Delhi is ranked 37th and showcased a rise of 4.2% YoY in 2023 as compared to 77th rank in 2022. Bengaluru stands at 59th rank compared to 63rd in 2022 recording a 2.2% YoY increase in 2023, according to the Index.
Asia-Pacific (3.8%) pipped the Americas (3.6%) to the title of the strongest-performing world region, with Europe, the Middle East and Africa trailing (2.6%). Sun locations continue to outperform city and ski markets, up 4.7% on average. Ski resorts are close behind (3.3%) and prime prices in the city market tracked have risen 2.7% on average, it said.

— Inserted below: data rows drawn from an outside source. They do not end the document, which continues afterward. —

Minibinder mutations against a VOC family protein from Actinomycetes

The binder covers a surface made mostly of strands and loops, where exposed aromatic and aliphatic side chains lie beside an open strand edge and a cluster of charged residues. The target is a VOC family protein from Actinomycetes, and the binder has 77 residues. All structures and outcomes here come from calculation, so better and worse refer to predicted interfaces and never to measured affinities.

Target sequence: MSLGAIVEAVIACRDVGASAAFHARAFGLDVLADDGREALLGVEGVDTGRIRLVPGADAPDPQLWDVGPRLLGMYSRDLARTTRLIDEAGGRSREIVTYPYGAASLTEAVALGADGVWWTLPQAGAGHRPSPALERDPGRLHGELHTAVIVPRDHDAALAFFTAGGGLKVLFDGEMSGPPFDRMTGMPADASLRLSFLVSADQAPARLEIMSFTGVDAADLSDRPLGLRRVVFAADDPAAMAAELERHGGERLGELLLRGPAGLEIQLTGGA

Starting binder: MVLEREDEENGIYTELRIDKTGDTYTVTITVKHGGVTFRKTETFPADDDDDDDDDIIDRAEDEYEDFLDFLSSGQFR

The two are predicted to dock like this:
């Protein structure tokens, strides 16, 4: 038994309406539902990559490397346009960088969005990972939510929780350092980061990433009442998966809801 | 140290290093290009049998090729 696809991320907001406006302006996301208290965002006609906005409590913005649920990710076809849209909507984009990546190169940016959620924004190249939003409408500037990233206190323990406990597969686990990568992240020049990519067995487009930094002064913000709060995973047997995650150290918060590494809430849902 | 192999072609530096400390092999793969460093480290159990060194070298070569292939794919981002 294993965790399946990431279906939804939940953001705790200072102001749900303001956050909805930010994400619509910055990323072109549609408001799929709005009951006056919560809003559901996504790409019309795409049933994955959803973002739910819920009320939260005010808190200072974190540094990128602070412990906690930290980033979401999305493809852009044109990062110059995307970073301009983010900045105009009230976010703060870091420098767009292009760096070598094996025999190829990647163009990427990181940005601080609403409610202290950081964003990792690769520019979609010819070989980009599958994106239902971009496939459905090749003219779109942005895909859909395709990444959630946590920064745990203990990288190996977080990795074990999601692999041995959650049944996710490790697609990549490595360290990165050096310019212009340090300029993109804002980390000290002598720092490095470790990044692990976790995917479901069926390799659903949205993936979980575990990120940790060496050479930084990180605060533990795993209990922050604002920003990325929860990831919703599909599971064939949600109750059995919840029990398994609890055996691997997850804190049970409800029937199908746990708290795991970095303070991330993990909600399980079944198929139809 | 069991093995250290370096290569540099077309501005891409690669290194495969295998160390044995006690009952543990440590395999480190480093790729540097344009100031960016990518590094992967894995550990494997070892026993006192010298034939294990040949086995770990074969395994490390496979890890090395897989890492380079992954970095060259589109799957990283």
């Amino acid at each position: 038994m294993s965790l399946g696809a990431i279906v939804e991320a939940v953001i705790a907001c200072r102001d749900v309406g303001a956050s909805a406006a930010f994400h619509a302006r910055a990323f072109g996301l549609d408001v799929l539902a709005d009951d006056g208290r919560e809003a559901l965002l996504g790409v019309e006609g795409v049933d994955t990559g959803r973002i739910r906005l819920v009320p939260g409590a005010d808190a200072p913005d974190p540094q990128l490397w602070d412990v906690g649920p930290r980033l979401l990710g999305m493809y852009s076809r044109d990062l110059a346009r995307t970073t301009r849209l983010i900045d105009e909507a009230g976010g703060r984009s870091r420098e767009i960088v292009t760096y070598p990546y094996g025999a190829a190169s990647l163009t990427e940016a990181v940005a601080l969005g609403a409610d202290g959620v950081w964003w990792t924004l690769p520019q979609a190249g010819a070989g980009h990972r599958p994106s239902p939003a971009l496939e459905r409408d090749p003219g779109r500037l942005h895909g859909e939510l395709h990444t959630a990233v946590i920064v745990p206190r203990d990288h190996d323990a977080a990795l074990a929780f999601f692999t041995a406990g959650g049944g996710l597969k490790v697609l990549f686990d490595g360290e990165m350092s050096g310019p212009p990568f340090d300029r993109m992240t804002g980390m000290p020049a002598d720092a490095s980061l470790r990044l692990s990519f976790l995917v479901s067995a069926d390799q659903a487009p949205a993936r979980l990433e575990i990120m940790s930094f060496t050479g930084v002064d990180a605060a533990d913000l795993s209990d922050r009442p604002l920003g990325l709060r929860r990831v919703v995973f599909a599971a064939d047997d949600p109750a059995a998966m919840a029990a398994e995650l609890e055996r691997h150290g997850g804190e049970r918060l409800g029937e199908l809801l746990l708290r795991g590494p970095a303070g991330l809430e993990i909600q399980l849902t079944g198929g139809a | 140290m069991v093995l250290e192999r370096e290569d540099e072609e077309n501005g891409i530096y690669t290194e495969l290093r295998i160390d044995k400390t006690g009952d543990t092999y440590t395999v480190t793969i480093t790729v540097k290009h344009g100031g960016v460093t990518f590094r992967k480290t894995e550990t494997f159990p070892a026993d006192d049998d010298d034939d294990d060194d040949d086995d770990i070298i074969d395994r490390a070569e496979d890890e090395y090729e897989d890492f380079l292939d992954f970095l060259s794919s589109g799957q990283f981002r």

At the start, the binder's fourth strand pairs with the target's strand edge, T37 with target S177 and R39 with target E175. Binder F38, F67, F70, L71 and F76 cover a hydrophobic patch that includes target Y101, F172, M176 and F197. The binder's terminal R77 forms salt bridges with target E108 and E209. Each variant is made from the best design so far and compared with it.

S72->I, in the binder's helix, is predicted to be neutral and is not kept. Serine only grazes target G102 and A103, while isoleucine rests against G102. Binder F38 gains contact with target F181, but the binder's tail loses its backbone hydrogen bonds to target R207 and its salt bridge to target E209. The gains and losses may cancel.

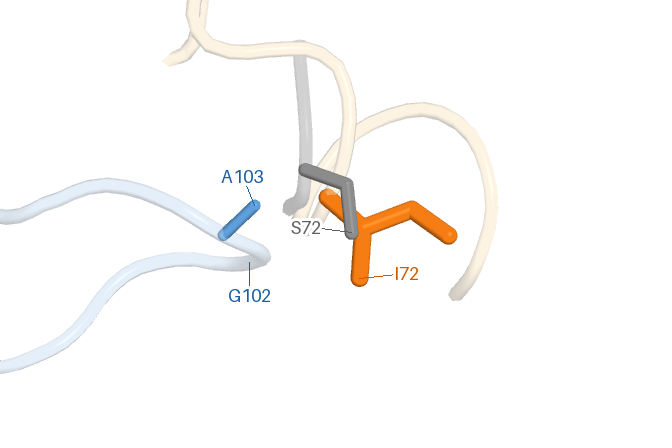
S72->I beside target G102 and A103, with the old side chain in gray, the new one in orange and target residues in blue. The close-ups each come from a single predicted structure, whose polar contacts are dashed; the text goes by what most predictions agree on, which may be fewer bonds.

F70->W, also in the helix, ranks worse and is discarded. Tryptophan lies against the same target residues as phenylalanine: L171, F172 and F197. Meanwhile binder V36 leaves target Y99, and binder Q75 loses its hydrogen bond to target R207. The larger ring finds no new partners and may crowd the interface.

Also Read: Mumbai Trans Harbour Link: Will it push up real estate prices in Navi Mumbai?
Kate Everett-Allen, head of international residential and country research at Knight Frank said, “At the start of 2023, economists were expecting a much weaker outcome across global residential property markets. Stock markets were heading for more pain, inflation was veering out of control and the pandemic-fuelled property boom was set to end in tears as borrowing costs hit 15-year highs in some markets. However, that never happened – we’ve seen a much softer landing in terms of price performance around the world.”
Shishir Baijal, Chairman and Managing Director, Knight Frank India, said “Luxury residential market has shown remarkable growth, as highlighted in Knight Frank’s Wealth Report 2024. Mumbai’s ascent to the 8th rank globally, with a staggering 10% year-on-year increase in luxury residential prices, underscores the city’s enduring appeal. While Mumbai logged into the top 10 league among PIRI 100 cities, Delhi and Bengaluru also demonstrated positive momentum by improving their ranks.”

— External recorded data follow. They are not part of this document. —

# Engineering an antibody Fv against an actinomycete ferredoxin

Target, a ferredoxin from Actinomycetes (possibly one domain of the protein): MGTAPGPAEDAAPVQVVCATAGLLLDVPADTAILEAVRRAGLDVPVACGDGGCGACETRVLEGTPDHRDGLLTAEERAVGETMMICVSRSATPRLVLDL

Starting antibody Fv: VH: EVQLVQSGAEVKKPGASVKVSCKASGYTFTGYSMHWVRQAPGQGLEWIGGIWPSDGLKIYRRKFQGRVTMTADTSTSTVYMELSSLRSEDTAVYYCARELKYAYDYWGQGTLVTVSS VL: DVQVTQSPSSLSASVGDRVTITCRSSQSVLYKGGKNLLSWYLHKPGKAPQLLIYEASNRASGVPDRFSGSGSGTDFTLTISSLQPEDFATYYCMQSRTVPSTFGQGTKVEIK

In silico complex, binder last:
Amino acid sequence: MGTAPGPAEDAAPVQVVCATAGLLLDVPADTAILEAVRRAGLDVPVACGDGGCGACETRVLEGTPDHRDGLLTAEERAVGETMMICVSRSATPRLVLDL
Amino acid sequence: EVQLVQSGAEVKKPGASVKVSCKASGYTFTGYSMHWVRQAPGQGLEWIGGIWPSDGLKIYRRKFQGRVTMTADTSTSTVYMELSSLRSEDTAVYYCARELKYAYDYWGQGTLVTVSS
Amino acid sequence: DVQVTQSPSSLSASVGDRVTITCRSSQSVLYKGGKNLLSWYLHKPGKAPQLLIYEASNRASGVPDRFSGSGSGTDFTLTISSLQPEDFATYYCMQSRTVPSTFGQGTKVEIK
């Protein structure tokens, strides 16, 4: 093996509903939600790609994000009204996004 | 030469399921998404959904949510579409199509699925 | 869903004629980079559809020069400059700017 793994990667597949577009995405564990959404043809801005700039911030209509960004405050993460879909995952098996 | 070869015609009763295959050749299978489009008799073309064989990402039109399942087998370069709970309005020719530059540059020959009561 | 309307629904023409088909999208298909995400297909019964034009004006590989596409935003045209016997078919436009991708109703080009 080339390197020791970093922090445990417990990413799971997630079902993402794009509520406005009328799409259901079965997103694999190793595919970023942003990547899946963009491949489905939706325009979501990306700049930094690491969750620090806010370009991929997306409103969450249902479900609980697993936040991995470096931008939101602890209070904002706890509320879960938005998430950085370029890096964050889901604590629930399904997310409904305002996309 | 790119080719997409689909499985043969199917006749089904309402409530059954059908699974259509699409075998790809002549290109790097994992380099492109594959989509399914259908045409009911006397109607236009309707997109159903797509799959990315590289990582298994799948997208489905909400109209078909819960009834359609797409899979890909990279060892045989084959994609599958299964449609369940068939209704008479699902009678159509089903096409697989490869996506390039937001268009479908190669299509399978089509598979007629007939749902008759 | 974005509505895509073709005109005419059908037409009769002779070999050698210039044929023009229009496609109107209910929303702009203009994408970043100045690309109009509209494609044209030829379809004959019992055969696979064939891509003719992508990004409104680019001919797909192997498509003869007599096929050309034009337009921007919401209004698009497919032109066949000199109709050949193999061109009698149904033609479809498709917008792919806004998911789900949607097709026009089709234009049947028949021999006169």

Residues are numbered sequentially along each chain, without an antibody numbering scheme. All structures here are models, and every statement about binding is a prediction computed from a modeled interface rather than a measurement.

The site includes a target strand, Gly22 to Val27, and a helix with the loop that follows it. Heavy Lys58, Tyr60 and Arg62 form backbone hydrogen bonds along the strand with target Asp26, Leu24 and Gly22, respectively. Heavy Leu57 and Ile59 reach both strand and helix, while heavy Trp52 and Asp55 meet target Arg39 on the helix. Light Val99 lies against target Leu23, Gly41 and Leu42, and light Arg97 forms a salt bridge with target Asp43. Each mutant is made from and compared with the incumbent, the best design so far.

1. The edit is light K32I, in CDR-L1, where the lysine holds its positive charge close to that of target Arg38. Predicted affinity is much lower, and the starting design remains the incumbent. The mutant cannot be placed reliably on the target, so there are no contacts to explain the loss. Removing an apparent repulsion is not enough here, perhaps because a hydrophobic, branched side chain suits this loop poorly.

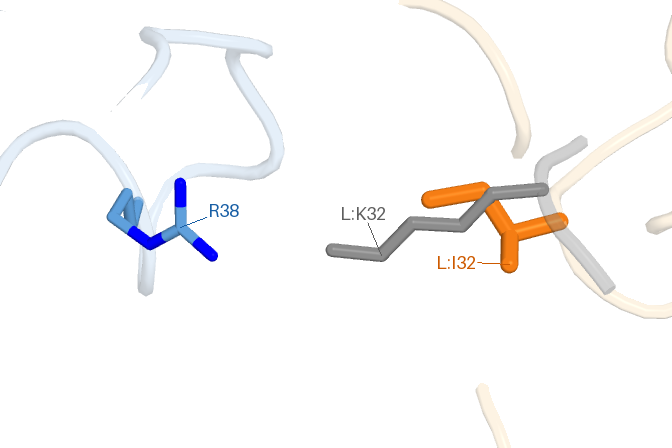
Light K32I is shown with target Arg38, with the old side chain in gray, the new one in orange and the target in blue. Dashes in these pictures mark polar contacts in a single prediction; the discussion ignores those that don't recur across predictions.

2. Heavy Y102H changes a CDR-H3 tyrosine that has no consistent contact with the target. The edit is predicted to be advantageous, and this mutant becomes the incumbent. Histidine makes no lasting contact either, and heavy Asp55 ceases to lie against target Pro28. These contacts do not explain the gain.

The outlook for 2024 remains bright as Mumbai with a 5.5% prime price growth forecast, ranks second among the 25 cities globally. “As we navigate the complexities of the global market, India’s emergence as a prime destination for luxury real estate investment is undeniable,” he added.
How much space can $1 million buy? 103 sq m in Mumbai and 377 sq m in Bengaluru
Monaco continues its reign as the world’s most expensive city where $1 million can get you 16 sq. mt. of space, followed by Hong Kong (22 sq. mt.) and Singapore (32 sq. mt.) in 2023, Knight Frank’s The Wealth Report 2024 has said.
Comparatively in Mumbai, one can purchase 103 sq. mt. of prime residential real estate, marking a decline of 9% in space YoY. In 2022, one could have bought 113 sq m.
Also Read: DLF flat in Gurugram sold for ₹95 crore. Here are the details
In Delhi and Bengaluru one can purchase 217 sq. mt. and 377 sq. mt. of prime residential real estate respectively. Last year, one could buy 226 sq m and in Bengaluru 385 sq m, the survey said.
Also Read: Bengaluru ranks 8th and Mumbai 9th in annual housing price growth index across Asia Pacific region
All the three Indian cities (Mumbai, Bengaluru, and Delhi) have recorded a reduction in space purchase for $1 million.
Knight Frank’s PIRI (Prime International Residential Index) pricing provides an annual guide to how much space your money will buy you when it comes to prime residential property. There is significant variation in prime prices across luxury residential markets.